Gold miner Caledonia Mining Corporation Plc has successfully completed the sale of its 12.2MWac solar plant, which powers Blanket Mine. This unlocks significant value while retaining access to clean energy for its operations.
By Rudairo Mapuranga
The sale, finalized on April 11, 2025, is seen as a strategic move by the miner to refocus capital on its core gold production and growth initiatives.
The plant, commissioned in February 2023, was sold for US$22.35 million to CrossBoundary Energy (CBE), a firm known for financing and operating renewable energy systems for African businesses. The sale was executed through Caledonia’s Zimbabwean subsidiary, Caledonia Mining Services (Private) Limited, after a competitive bidding process led by local financial advisors IH Advisory.

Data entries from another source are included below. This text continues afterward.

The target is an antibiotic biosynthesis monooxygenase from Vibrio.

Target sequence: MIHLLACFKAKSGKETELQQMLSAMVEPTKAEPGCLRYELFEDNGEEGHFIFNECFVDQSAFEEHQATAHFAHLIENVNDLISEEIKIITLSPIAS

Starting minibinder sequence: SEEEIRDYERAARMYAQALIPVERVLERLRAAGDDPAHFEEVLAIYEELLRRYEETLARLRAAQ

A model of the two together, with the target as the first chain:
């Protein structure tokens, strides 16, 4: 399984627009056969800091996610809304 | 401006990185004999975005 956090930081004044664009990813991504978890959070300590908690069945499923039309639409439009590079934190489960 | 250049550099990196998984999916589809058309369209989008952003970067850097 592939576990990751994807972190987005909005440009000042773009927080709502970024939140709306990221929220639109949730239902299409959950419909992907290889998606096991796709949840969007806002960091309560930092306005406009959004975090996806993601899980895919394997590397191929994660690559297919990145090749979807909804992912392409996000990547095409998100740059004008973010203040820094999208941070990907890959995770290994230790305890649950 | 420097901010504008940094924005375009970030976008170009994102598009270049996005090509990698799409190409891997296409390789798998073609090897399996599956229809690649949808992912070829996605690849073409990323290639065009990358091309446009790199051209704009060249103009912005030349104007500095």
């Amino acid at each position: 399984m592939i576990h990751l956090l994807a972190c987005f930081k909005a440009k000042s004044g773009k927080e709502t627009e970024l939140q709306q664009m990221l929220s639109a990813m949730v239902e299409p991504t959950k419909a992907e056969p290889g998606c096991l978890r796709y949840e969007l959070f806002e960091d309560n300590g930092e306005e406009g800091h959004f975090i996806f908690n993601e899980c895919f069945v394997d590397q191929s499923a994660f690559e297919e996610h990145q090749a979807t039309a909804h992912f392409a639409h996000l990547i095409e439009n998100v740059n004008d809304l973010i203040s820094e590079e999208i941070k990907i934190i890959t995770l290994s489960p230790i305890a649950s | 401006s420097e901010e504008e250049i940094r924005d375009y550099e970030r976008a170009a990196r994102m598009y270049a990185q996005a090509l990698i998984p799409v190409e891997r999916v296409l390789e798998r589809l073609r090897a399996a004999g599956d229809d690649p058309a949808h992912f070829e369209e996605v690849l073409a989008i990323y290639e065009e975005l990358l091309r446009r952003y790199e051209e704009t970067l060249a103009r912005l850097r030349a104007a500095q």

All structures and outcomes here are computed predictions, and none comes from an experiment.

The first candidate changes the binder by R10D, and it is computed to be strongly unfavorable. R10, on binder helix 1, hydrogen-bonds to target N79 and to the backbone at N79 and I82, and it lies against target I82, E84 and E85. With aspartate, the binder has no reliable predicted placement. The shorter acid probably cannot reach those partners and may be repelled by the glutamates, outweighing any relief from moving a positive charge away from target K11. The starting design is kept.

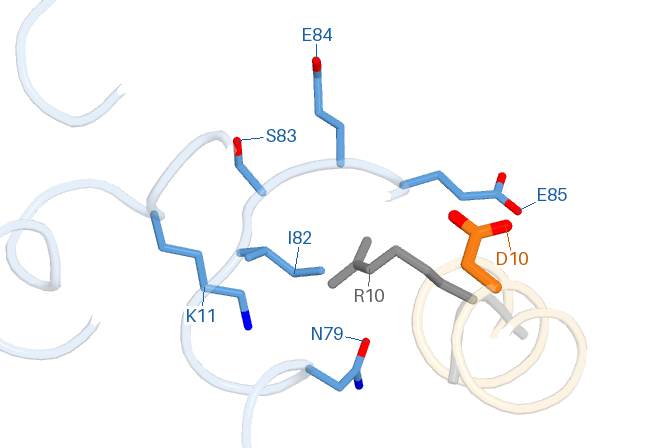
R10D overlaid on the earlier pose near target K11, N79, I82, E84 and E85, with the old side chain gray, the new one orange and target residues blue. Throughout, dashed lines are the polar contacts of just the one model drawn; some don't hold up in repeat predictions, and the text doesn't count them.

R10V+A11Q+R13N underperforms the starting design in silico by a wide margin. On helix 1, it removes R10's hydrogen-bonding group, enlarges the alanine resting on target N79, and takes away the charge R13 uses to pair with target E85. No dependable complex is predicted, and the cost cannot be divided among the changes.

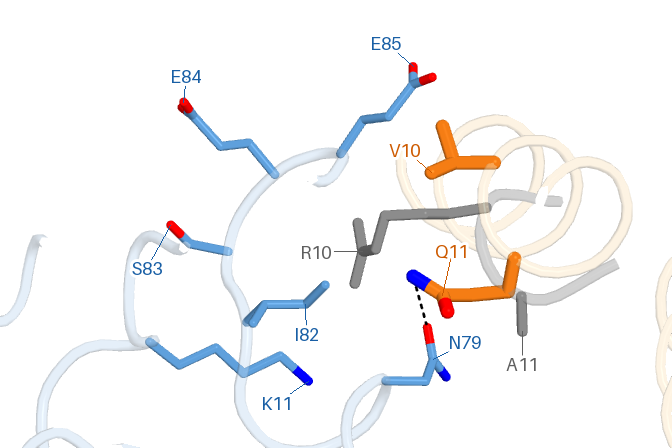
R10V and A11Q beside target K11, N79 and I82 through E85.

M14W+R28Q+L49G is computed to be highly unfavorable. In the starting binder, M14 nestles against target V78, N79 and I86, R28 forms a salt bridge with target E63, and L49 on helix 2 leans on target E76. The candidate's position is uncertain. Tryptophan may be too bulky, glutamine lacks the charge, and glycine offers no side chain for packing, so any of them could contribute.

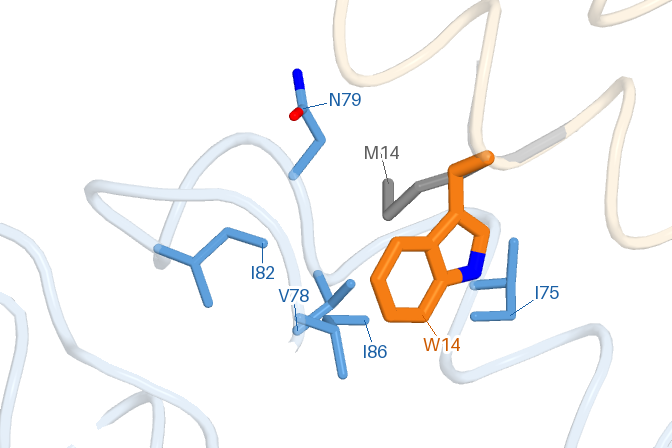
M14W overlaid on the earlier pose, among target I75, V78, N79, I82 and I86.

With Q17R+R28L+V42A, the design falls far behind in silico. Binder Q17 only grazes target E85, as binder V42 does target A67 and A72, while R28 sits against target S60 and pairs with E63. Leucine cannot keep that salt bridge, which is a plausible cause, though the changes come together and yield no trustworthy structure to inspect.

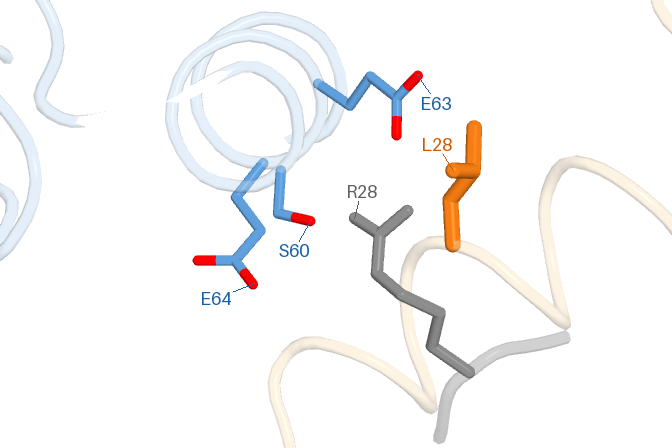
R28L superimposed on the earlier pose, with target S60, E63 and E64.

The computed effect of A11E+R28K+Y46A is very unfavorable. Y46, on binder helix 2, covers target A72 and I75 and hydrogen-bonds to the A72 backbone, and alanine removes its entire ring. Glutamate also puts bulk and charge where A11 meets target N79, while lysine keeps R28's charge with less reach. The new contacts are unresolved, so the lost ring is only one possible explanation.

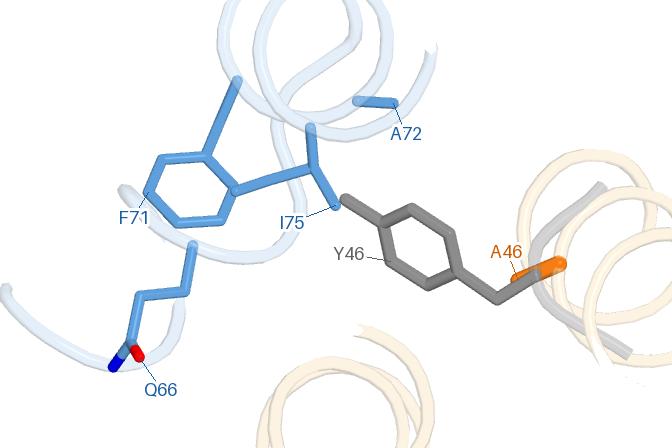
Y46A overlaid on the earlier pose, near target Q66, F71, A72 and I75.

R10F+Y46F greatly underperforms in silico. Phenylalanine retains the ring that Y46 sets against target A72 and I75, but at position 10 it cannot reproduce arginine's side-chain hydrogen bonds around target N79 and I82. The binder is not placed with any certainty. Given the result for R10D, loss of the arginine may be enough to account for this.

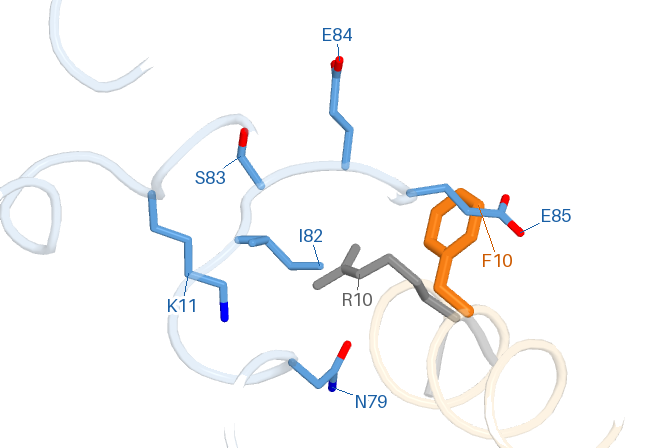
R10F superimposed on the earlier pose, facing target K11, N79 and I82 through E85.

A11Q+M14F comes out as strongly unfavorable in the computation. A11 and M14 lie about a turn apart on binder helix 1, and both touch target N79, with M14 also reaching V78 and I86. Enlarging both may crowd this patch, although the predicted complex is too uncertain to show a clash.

Despite the transfer of ownership, Blanket Mine will continue to benefit from the solar plant’s output through an exclusive Power Purchase Agreement (PPA) signed with CrossBoundary. The agreement ensures that the mine maintains its access to renewable energy, which currently supplies around 20 percent of its daily electricity needs.
Caledonia’s Chief Executive Officer, Mark Learmonth, said the transaction strengthens the company’s financial position and aligns with its growth-focused strategy.
“We are pleased to have completed the sale of the solar plant, strengthening our cash position and enabling us to redeploy capital towards our core gold mining and expansion operations,” Learmonth said.
The 12.2MWac solar plant has delivered over 57,722 MWh of clean energy since coming online, contributing meaningfully to Blanket Mine’s energy mix amid Zimbabwe’s persistent power supply challenges.
The initial construction of the plant was funded through a 2020 capital raise in the United States that generated US$13 million from the issue of nearly 598,000 shares. With a total construction cost of US$14.3 million, Caledonia has effectively realized a profit through the sale.
Following the cash injection, Caledonia’s pro forma consolidated net cash position improved significantly, with net debt reduced to US$3.8 million as of April 9, 2025—down from US$8.7 million at the end of 2024.
CrossBoundary Energy Managing Partner Matthew Tilleard expressed confidence in the acquisition, emphasizing the importance of renewable power in mining.
“Energy provision is an expensive challenge for the mining sector in Africa. The acquisition of Blanket Mine’s solar PV facility is part of our ongoing commitment to providing the best energy solutions for the sector,” he said.
The deal demonstrates how Zimbabwe’s mining sector is beginning to leverage climate-resilient infrastructure while ensuring continuity of operations. It also sets a strong precedent for asset optimization in energy partnerships within the industry.